He leans against the frame of the door and brings his knuckles to the wall, tapping them briefly. “There. Now I’ve knocked. Are you going to tell me what’s wrong?”
I shake all over, still rattled after my nightmare of a memory. “No, I’m not. It’s just—where is my shirt?”
He leans down, pulling my top from behind the door and holds it up. When I reach for it, he retracts, refusing to hand it over but gladly dangling it in front of my face. I keep my forearm pinned across my nipples, cold and erect, but it does little to hide my naked pose before him.
“You want the shirt? Then tell me what startled you first,” Nico orders in stern command.
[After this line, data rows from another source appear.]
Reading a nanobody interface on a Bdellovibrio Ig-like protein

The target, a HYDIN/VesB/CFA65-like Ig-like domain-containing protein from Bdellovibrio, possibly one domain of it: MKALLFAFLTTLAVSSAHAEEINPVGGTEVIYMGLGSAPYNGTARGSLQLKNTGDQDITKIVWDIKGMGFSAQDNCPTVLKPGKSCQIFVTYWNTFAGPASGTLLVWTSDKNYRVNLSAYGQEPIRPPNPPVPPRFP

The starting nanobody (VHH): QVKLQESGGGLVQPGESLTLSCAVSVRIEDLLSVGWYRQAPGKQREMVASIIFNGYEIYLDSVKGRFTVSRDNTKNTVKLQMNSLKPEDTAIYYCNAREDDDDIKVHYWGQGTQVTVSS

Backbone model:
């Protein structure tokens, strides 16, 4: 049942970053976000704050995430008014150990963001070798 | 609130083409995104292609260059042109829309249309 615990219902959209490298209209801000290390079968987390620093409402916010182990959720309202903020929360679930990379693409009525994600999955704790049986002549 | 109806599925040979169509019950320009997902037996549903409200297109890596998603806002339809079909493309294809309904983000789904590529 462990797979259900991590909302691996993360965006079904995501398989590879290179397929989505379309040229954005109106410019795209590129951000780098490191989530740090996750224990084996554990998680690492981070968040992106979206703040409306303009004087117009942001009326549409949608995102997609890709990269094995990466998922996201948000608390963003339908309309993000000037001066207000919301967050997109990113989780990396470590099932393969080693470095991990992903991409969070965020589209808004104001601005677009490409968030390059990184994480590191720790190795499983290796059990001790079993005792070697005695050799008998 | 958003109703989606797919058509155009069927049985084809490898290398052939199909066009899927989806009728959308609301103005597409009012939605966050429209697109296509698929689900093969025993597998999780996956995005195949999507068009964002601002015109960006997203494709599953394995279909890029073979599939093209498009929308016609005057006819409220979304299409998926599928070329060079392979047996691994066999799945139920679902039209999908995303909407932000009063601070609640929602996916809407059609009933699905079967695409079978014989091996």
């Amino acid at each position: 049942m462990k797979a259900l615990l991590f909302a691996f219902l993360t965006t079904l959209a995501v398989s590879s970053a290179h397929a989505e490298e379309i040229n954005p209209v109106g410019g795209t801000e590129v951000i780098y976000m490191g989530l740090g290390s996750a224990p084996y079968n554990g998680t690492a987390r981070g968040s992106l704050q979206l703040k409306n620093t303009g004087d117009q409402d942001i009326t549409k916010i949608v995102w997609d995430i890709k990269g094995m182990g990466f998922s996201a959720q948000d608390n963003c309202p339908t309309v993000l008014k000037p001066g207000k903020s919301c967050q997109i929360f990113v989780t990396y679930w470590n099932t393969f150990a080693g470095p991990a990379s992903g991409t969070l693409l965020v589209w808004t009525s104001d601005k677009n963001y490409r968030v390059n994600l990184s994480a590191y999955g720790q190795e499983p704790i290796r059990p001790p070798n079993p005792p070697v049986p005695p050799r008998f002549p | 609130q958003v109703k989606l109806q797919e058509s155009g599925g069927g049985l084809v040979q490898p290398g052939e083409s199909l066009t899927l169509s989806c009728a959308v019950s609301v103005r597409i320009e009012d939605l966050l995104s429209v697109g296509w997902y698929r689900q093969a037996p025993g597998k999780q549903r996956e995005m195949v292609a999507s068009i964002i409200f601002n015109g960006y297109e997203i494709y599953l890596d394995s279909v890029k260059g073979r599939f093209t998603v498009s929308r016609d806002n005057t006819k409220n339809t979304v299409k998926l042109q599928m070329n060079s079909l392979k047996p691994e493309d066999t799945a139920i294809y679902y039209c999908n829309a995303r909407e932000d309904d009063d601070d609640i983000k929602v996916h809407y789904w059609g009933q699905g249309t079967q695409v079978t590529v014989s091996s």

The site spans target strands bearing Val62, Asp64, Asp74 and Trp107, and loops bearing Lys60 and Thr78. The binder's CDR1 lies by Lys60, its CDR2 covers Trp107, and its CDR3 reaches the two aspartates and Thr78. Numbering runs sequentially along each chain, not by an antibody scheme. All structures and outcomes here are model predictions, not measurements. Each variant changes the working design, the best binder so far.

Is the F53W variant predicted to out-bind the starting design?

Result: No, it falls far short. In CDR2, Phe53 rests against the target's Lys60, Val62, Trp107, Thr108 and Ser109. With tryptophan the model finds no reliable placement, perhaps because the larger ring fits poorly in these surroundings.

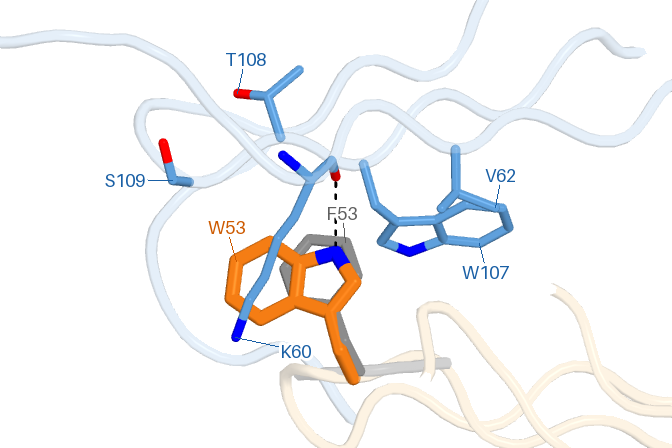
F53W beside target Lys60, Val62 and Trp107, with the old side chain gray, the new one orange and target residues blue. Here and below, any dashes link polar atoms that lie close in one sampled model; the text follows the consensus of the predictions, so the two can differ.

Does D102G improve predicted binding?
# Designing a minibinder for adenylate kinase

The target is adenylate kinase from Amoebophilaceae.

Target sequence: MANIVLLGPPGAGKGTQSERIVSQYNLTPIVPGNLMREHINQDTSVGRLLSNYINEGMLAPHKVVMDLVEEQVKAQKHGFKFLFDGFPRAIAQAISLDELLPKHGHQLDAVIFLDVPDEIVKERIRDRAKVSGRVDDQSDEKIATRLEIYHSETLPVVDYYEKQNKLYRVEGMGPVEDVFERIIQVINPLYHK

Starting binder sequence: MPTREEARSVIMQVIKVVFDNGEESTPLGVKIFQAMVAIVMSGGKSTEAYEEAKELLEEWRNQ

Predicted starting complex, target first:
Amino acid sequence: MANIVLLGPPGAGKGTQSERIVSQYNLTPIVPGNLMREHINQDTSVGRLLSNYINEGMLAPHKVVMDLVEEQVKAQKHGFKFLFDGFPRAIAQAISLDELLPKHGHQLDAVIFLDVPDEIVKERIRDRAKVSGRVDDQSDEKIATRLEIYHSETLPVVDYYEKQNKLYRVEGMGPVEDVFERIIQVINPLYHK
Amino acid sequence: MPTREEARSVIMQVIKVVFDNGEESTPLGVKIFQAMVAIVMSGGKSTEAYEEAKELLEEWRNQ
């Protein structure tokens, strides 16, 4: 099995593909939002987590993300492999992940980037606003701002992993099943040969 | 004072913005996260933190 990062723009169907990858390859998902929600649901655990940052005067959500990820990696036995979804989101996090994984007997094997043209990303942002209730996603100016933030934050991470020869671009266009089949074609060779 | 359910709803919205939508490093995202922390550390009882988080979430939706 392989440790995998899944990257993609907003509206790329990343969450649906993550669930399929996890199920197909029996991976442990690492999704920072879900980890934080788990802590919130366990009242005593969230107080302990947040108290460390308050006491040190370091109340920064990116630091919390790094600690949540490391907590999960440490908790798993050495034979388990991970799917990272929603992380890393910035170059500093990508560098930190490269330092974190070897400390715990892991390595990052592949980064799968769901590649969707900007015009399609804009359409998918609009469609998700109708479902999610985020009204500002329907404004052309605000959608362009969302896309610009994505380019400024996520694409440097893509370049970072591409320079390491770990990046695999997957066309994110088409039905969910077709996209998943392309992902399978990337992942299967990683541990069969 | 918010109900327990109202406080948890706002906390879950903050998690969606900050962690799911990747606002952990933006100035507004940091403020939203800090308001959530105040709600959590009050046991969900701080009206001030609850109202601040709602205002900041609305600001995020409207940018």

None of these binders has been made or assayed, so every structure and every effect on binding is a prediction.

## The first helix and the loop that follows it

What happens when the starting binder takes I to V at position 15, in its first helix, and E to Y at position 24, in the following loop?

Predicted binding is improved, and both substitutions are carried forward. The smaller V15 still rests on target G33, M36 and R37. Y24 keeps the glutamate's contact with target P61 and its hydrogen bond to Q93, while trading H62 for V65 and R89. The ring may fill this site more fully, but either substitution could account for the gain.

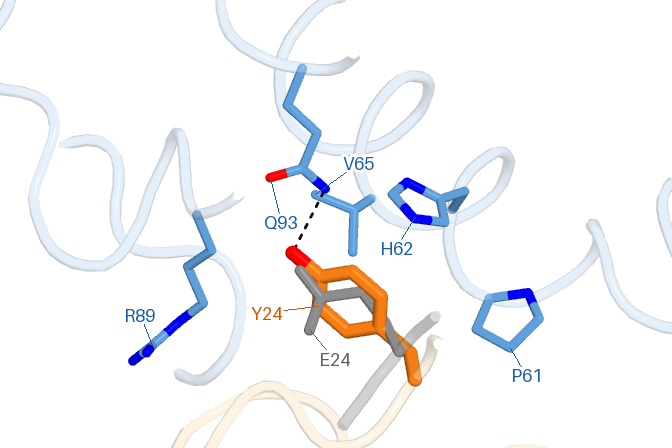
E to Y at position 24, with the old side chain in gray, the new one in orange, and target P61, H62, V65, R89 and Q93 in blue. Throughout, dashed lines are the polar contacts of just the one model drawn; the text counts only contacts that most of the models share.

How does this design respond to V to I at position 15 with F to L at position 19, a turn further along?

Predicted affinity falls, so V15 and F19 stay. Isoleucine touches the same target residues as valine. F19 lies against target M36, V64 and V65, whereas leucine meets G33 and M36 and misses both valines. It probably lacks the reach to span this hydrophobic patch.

In a final ditch effort to ignore his line of questioning, I decide to plow right past him, but he’s far too muscular and much too stern to allow that to happen. Instead, I bump right into his side and he drops the shirt, looping a warm arm around my hips and pulling me back into the bathroom.
He’s trapped me here on purpose and his hand finally leaves my lower back, sparking a trail of warm chills to ignite around my surface. I turn on instinct, trying to hide my newly blushing cheeks.
His fingertips find my spine and he drags a loose touch over my scar. “Is this what you were looking at, Princess?”
I swallow hard, only answering in a modest nod.
He turns me around and pulls my shirt over my head, helping me wiggle back into it at once. I shiver, though I’m not cold, trying to block the memory of what that ugly scar looks like on my back and how it came to fruition in the first place.
“What caused that mark?”
“A stupid mistake,” I groan. “One my father won’t let me forget.”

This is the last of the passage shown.